If a record contains an image, leave the image out and repeat everything else exactly.

---

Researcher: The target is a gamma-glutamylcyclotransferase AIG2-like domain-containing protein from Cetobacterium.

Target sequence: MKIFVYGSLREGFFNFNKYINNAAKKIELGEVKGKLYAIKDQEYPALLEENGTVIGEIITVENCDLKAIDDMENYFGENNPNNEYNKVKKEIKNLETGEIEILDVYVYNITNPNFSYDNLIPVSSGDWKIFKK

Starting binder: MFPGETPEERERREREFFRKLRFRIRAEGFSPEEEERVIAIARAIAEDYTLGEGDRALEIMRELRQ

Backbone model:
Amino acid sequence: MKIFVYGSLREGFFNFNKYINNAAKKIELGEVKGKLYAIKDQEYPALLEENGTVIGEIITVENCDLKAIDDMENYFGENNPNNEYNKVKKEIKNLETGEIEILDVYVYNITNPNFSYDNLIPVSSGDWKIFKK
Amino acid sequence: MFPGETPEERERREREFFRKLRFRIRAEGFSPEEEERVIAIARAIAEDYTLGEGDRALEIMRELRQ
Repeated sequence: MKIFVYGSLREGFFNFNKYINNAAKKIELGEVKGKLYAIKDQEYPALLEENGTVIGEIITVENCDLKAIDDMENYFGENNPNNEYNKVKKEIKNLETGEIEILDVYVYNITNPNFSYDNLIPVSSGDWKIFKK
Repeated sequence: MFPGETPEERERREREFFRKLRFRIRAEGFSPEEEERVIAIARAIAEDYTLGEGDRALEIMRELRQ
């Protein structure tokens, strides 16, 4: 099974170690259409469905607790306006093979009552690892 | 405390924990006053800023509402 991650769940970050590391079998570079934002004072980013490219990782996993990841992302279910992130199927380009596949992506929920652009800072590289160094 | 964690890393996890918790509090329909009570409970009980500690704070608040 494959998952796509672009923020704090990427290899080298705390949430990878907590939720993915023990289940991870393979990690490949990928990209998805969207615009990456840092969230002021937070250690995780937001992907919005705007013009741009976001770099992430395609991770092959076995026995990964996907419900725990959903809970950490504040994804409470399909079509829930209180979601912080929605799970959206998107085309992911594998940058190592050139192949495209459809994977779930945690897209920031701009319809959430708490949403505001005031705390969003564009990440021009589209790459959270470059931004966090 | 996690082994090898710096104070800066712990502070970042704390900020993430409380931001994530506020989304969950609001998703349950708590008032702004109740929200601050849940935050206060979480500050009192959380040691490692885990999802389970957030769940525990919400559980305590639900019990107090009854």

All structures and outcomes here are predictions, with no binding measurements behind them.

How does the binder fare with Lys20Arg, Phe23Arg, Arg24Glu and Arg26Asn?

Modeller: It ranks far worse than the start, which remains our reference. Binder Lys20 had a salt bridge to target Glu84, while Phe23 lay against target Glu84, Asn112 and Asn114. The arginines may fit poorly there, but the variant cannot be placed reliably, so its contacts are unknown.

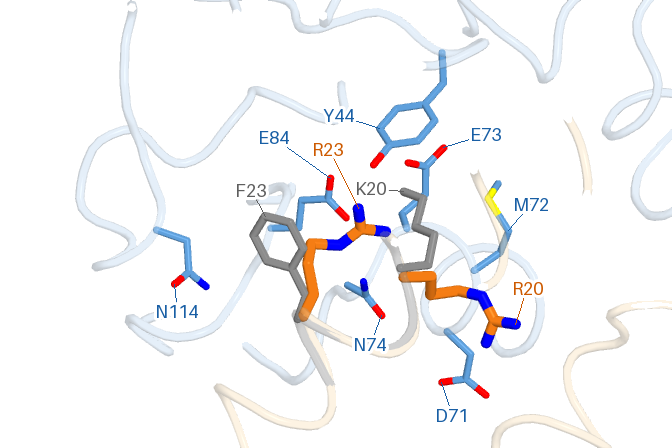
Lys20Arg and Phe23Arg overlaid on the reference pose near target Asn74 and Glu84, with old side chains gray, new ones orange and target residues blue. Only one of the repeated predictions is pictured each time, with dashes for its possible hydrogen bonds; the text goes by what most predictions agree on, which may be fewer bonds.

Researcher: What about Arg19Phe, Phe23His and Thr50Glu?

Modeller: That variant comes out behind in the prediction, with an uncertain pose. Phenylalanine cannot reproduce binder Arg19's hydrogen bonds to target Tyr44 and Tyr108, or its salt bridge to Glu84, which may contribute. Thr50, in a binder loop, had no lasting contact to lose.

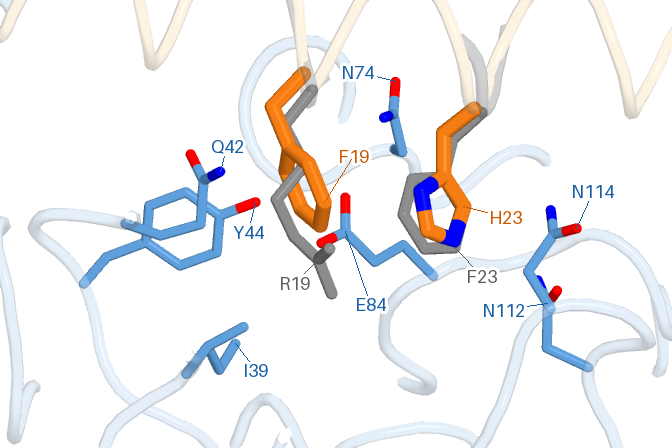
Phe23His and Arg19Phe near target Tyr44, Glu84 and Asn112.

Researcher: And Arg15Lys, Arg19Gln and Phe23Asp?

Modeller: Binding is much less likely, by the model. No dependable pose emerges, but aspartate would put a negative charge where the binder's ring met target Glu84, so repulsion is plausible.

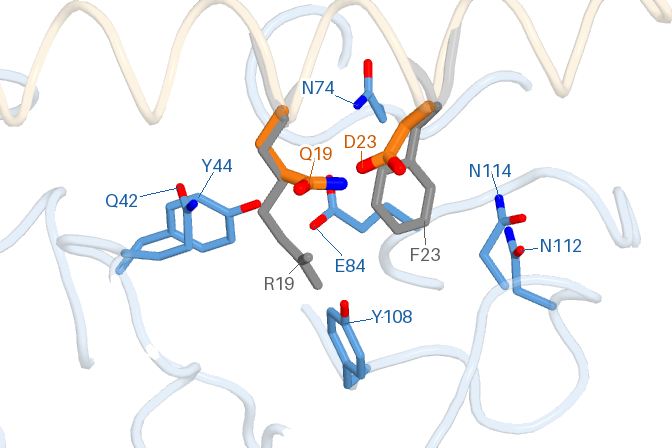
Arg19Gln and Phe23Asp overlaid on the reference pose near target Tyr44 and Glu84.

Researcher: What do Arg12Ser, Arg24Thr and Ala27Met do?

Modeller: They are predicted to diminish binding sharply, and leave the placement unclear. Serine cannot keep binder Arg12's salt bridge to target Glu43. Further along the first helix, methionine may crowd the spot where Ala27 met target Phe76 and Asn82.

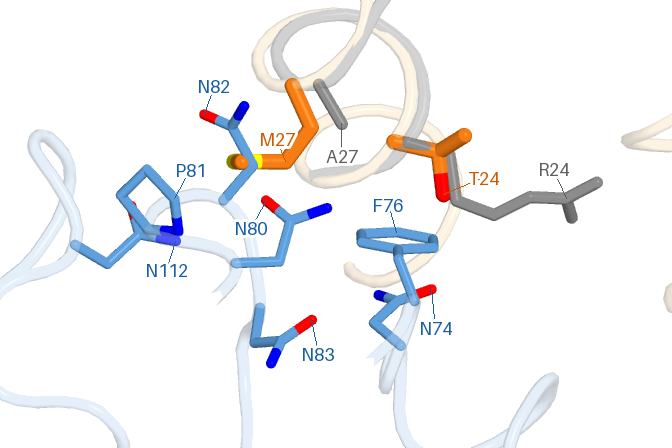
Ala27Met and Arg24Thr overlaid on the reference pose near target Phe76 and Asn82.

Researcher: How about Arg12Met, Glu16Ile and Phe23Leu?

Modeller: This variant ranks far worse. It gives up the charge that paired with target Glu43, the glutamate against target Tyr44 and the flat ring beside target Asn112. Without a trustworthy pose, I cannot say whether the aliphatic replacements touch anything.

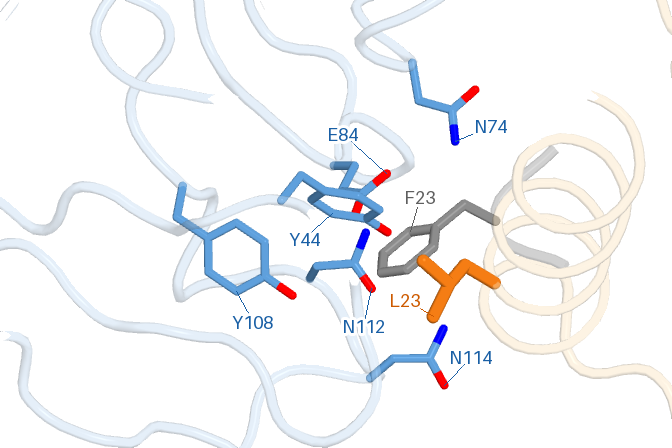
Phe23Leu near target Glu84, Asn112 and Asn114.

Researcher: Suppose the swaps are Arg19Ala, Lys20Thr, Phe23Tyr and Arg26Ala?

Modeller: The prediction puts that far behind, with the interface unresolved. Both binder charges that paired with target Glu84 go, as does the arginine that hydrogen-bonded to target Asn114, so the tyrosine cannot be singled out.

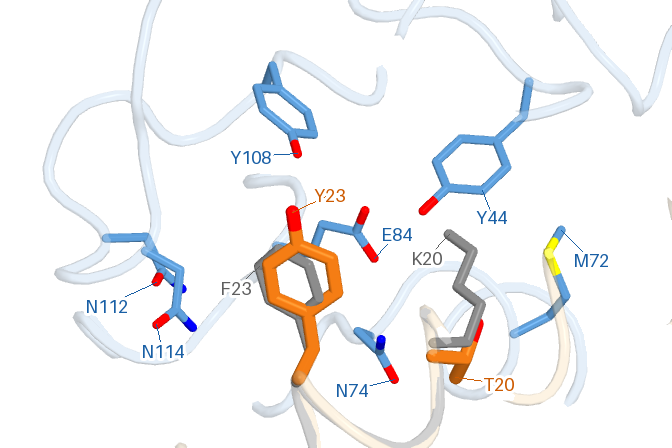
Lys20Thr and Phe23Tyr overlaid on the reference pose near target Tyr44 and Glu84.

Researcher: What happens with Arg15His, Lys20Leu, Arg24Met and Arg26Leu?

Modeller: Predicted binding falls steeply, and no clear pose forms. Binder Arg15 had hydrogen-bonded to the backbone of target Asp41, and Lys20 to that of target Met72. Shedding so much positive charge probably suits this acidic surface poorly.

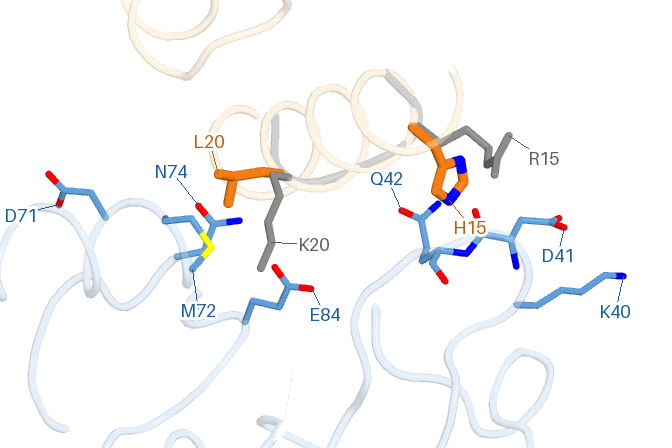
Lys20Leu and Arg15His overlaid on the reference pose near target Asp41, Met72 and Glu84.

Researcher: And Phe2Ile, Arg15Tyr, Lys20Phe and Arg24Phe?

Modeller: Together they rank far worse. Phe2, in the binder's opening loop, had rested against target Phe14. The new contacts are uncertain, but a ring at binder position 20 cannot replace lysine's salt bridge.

---

◆ **TASK OUTPUT**
Researcher: The target is a gamma-glutamylcyclotransferase AIG2-like domain-containing protein from Cetobacterium.

Target sequence: MKIFVYGSLREGFFNFNKYINNAAKKIELGEVKGKLYAIKDQEYPALLEENGTVIGEIITVENCDLKAIDDMENYFGENNPNNEYNKVKKEIKNLETGEIEILDVYVYNITNPNFSYDNLIPVSSGDWKIFKK

Starting binder: MFPGETPEERERREREFFRKLRFRIRAEGFSPEEEERVIAIARAIAEDYTLGEGDRALEIMRELRQ

Backbone model:
Amino acid sequence: MKIFVYGSLREGFFNFNKYINNAAKKIELGEVKGKLYAIKDQEYPALLEENGTVIGEIITVENCDLKAIDDMENYFGENNPNNEYNKVKKEIKNLETGEIEILDVYVYNITNPNFSYDNLIPVSSGDWKIFKK
Amino acid sequence: MFPGETPEERERREREFFRKLRFRIRAEGFSPEEEERVIAIARAIAEDYTLGEGDRALEIMRELRQ
Repeated sequence: MKIFVYGSLREGFFNFNKYINNAAKKIELGEVKGKLYAIKDQEYPALLEENGTVIGEIITVENCDLKAIDDMENYFGENNPNNEYNKVKKEIKNLETGEIEILDVYVYNITNPNFSYDNLIPVSSGDWKIFKK
Repeated sequence: MFPGETPEERERREREFFRKLRFRIRAEGFSPEEEERVIAIARAIAEDYTLGEGDRALEIMRELRQ
């Protein structure tokens, strides 16, 4: 099974170690259409469905607790306006093979009552690892 | 405390924990006053800023509402 991650769940970050590391079998570079934002004072980013490219990782996993990841992302279910992130199927380009596949992506929920652009800072590289160094 | 964690890393996890918790509090329909009570409970009980500690704070608040 494959998952796509672009923020704090990427290899080298705390949430990878907590939720993915023990289940991870393979990690490949990928990209998805969207615009990456840092969230002021937070250690995780937001992907919005705007013009741009976001770099992430395609991770092959076995026995990964996907419900725990959903809970950490504040994804409470399909079509829930209180979601912080929605799970959206998107085309992911594998940058190592050139192949495209459809994977779930945690897209920031701009319809959430708490949403505001005031705390969003564009990440021009589209790459959270470059931004966090 | 996690082994090898710096104070800066712990502070970042704390900020993430409380931001994530506020989304969950609001998703349950708590008032702004109740929200601050849940935050206060979480500050009192959380040691490692885990999802389970957030769940525990919400559980305590639900019990107090009854």

All structures and outcomes here are predictions, with no binding measurements behind them.

How does the binder fare with Lys20Arg, Phe23Arg, Arg24Glu and Arg26Asn?

Modeller: It ranks far worse than the start, which remains our reference. Binder Lys20 had a salt bridge to target Glu84, while Phe23 lay against target Glu84, Asn112 and Asn114. The arginines may fit poorly there, but the variant cannot be placed reliably, so its contacts are unknown.

Lys20Arg and Phe23Arg overlaid on the reference pose near target Asn74 and Glu84, with old side chains gray, new ones orange and target residues blue. Only one of the repeated predictions is pictured each time, with dashes for its possible hydrogen bonds; the text goes by what most predictions agree on, which may be fewer bonds.

Researcher: What about Arg19Phe, Phe23His and Thr50Glu?

Modeller: That variant comes out behind in the prediction, with an uncertain pose. Phenylalanine cannot reproduce binder Arg19's hydrogen bonds to target Tyr44 and Tyr108, or its salt bridge to Glu84, which may contribute. Thr50, in a binder loop, had no lasting contact to lose.

Phe23His and Arg19Phe near target Tyr44, Glu84 and Asn112.

Researcher: And Arg15Lys, Arg19Gln and Phe23Asp?

Modeller: Binding is much less likely, by the model. No dependable pose emerges, but aspartate would put a negative charge where the binder's ring met target Glu84, so repulsion is plausible.

Arg19Gln and Phe23Asp overlaid on the reference pose near target Tyr44 and Glu84.

Researcher: What do Arg12Ser, Arg24Thr and Ala27Met do?

Modeller: They are predicted to diminish binding sharply, and leave the placement unclear. Serine cannot keep binder Arg12's salt bridge to target Glu43. Further along the first helix, methionine may crowd the spot where Ala27 met target Phe76 and Asn82.

Ala27Met and Arg24Thr overlaid on the reference pose near target Phe76 and Asn82.

Researcher: How about Arg12Met, Glu16Ile and Phe23Leu?

Modeller: This variant ranks far worse. It gives up the charge that paired with target Glu43, the glutamate against target Tyr44 and the flat ring beside target Asn112. Without a trustworthy pose, I cannot say whether the aliphatic replacements touch anything.

Phe23Leu near target Glu84, Asn112 and Asn114.

Researcher: Suppose the swaps are Arg19Ala, Lys20Thr, Phe23Tyr and Arg26Ala?

Modeller: The prediction puts that far behind, with the interface unresolved. Both binder charges that paired with target Glu84 go, as does the arginine that hydrogen-bonded to target Asn114, so the tyrosine cannot be singled out.

Lys20Thr and Phe23Tyr overlaid on the reference pose near target Tyr44 and Glu84.

Researcher: What happens with Arg15His, Lys20Leu, Arg24Met and Arg26Leu?

Modeller: Predicted binding falls steeply, and no clear pose forms. Binder Arg15 had hydrogen-bonded to the backbone of target Asp41, and Lys20 to that of target Met72. Shedding so much positive charge probably suits this acidic surface poorly.

Lys20Leu and Arg15His overlaid on the reference pose near target Asp41, Met72 and Glu84.

Researcher: And Phe2Ile, Arg15Tyr, Lys20Phe and Arg24Phe?

Modeller: Together they rank far worse. Phe2, in the binder's opening loop, had rested against target Phe14. The new contacts are uncertain, but a ring at binder position 20 cannot replace lysine's salt bridge.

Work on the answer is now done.